Ill. governor signs clean water bill

August 23, 2009 9:06:21 PM PDT
Gov. Pat Quinn signed a bill Sunday that he says will help ensure Illinois citizens have safe, clean drinking water. The bill is designed to prevent future incidents like the water contamination discovered earlier this year in south suburban Crestwood, Ill. What happened in Crestwood infuriated many residents and also revealed flaws in satisfying the public's right to know about something as basic as the quality of its drinking water.

For years, Crestwood village officials told townspeople that all their water came from Lake Michigan exclusively, when records showed that Crestwood was co-mingling its lake water with water from a village well that had shown levels of a known carcinogen.

"They certainly weren't telling people who were drinking that water, brushing their teeth with that water, cooking with that water, showering with that water, that the water had contaminants in it. That is simply wrong, and it needs to end," said Attorney Gen. Lisa Madigan.

"The best to make government stand up right is to lean on it every day," Gov. Pat Quinn said.

The governor has signed a law that will require water suppliers to notify all their customers if tests reveal any contamination with their water supply. In Crestwood's case, the EPA had long ago told the village that the well in question had problems, but Crestwood didn't tell residents. Under the new law, water suppliers have five days to notify all of their customers of any problems.

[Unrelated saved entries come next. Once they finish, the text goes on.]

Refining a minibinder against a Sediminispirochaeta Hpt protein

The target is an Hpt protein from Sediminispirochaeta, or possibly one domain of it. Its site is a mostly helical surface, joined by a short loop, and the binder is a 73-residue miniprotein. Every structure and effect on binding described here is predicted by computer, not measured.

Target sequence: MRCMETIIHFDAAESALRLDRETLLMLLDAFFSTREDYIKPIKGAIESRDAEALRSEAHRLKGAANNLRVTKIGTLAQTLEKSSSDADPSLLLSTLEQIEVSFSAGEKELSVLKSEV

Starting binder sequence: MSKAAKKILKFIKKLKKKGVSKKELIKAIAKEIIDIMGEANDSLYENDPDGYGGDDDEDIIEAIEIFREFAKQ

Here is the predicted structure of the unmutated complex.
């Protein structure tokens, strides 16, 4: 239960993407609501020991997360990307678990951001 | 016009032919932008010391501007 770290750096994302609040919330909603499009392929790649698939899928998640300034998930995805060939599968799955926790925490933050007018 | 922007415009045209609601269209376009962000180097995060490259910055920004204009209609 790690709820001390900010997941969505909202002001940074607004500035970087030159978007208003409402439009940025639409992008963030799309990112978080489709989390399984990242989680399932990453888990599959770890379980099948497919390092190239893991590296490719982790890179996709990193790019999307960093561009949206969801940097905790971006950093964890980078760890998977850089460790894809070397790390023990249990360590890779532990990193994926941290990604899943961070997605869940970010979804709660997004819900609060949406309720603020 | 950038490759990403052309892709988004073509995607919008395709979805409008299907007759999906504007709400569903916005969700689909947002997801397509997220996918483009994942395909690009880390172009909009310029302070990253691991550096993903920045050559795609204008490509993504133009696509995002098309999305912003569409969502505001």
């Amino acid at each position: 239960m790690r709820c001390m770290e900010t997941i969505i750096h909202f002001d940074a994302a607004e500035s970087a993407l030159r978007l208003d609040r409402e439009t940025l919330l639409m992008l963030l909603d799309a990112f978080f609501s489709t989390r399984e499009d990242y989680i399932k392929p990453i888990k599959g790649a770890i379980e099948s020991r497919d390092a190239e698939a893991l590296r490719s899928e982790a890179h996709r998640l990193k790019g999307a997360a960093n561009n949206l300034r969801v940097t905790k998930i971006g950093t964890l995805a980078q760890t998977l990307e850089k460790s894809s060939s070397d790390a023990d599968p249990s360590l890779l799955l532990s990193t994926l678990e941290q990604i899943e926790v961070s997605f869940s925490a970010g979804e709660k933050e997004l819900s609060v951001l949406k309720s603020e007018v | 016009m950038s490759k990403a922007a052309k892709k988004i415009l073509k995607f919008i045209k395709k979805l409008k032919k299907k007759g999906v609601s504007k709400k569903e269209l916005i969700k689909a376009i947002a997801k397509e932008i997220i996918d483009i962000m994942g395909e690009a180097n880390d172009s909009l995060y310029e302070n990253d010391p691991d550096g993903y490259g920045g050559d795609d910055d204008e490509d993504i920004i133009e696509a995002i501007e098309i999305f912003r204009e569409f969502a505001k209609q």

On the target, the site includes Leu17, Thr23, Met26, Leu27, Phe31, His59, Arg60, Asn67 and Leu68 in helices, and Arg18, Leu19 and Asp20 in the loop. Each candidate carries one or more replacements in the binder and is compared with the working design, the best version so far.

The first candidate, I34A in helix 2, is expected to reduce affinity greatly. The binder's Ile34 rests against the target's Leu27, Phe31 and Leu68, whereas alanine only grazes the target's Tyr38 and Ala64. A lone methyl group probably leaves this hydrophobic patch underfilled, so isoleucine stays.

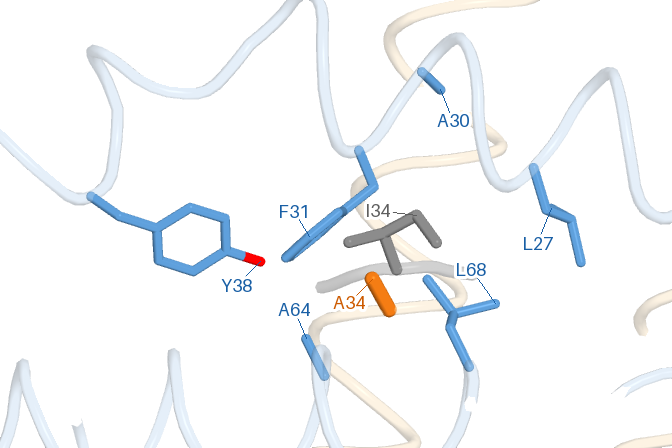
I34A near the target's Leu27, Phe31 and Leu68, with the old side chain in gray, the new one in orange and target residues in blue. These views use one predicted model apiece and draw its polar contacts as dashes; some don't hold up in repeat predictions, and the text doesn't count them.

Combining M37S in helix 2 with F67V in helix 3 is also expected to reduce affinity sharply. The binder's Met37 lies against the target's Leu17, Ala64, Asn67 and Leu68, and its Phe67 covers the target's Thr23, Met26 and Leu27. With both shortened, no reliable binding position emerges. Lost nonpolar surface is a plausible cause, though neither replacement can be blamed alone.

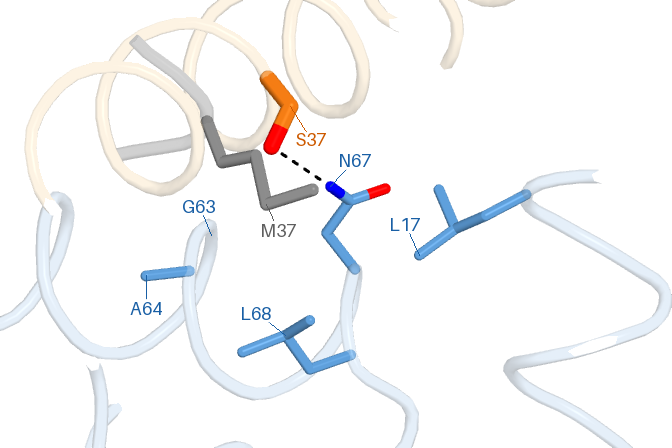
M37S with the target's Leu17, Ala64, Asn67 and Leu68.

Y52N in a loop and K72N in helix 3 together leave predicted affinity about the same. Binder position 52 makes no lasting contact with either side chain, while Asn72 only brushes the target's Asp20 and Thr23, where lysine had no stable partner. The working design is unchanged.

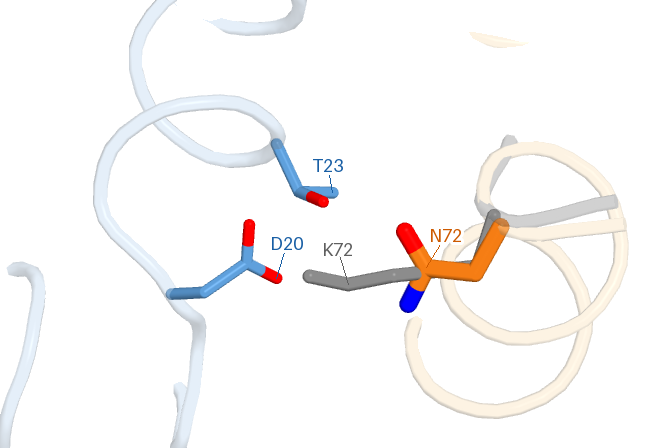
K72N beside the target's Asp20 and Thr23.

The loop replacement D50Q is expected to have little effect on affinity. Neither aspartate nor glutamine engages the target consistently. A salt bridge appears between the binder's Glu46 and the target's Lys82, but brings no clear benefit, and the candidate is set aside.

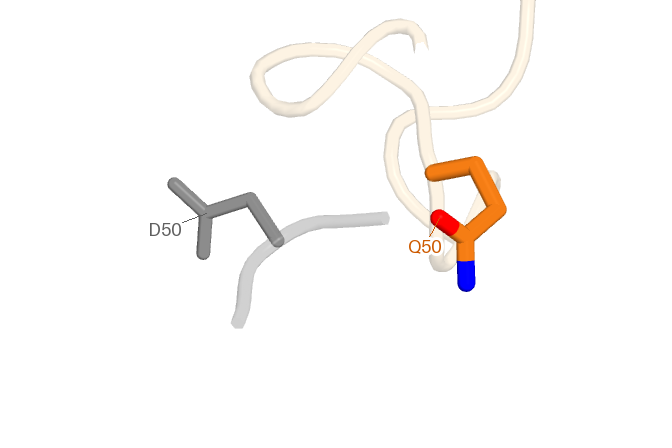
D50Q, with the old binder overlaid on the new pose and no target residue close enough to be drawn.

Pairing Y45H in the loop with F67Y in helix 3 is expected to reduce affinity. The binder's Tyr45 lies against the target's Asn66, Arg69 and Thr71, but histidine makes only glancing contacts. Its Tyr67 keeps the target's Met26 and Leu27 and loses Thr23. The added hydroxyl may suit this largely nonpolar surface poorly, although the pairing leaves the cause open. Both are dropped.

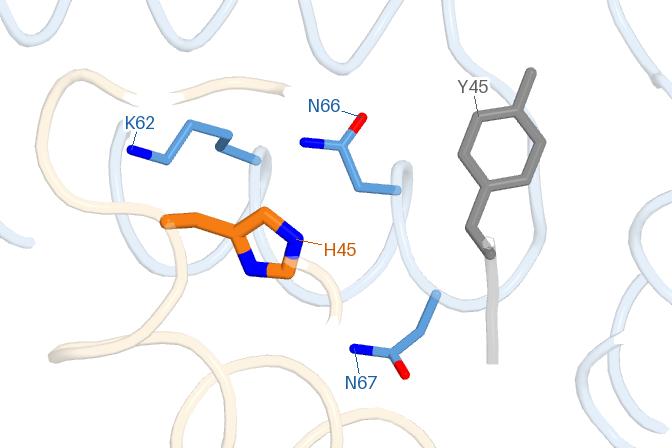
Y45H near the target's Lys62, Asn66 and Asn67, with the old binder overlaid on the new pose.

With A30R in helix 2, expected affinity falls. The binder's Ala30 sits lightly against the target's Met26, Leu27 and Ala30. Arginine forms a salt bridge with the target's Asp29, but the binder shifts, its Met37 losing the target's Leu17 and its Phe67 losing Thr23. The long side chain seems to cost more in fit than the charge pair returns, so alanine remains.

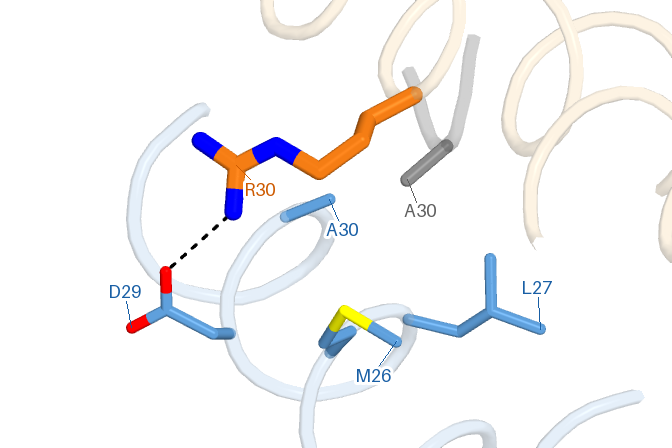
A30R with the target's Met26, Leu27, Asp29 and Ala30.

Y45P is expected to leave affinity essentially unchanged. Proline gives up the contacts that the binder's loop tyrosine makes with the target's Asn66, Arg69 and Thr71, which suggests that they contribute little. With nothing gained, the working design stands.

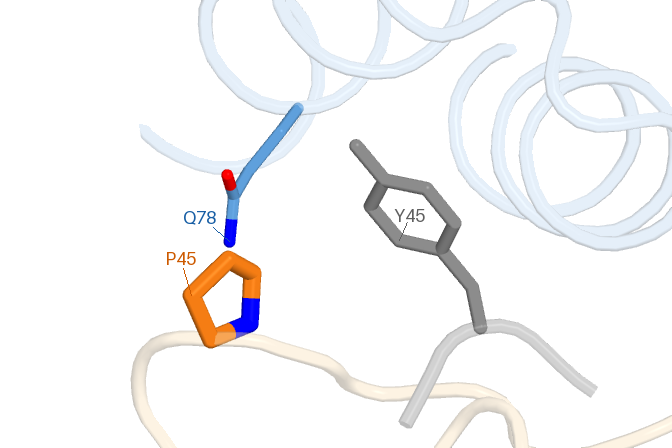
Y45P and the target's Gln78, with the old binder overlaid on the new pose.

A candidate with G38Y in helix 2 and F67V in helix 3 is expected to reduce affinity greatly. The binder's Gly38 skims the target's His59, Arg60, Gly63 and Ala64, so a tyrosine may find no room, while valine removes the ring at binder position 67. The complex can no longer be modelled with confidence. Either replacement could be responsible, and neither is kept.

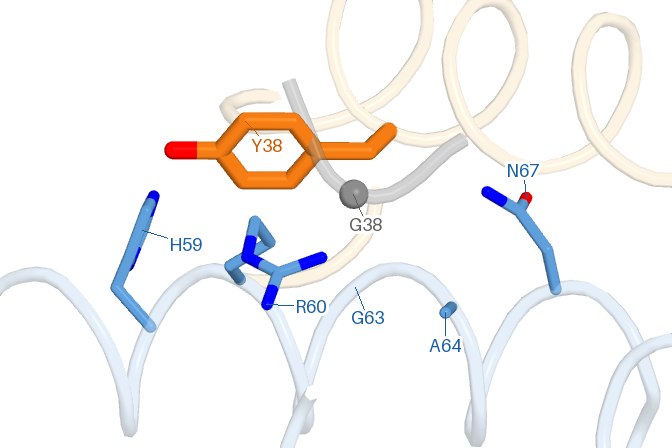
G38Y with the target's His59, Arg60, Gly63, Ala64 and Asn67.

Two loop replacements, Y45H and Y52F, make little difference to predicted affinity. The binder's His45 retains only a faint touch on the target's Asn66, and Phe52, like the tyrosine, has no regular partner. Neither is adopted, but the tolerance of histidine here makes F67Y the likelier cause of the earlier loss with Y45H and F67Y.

"Now, the operator will be forced immediately to send that information out to customers, which is a great enhancement of an already strong right-to-know law," Illinois EPA Dir. Doug Scott said.

The new law requires more detailed record keeping and provides stronger criminal sanctions if water suppliers fail to keep their customers in the loop.

"If you lie to the Illinois EPA about toxic air or water pollution, you could go to jail," said Jack Darin of the Illinois chapter of the Sierra Club.

Crestwood village officials have insisted that the water delivered to residents there was never unsafe. The well in question was phased out, and has now been permanently sealed.

U.S. EPA investigators are working a criminal investigation against Crestwood officials, and the attorney general's office has filed a civil suit.

The state EPA, meanwhile, because of the Crestwood issue, is changing one aspect of its water testing. There are more than 1,000 communities in Illinois that deliver water that they first purchase from someone else, another community or supplier. The EPA has always done its water quality testing at the supplier. Now, it will test at the distribution point.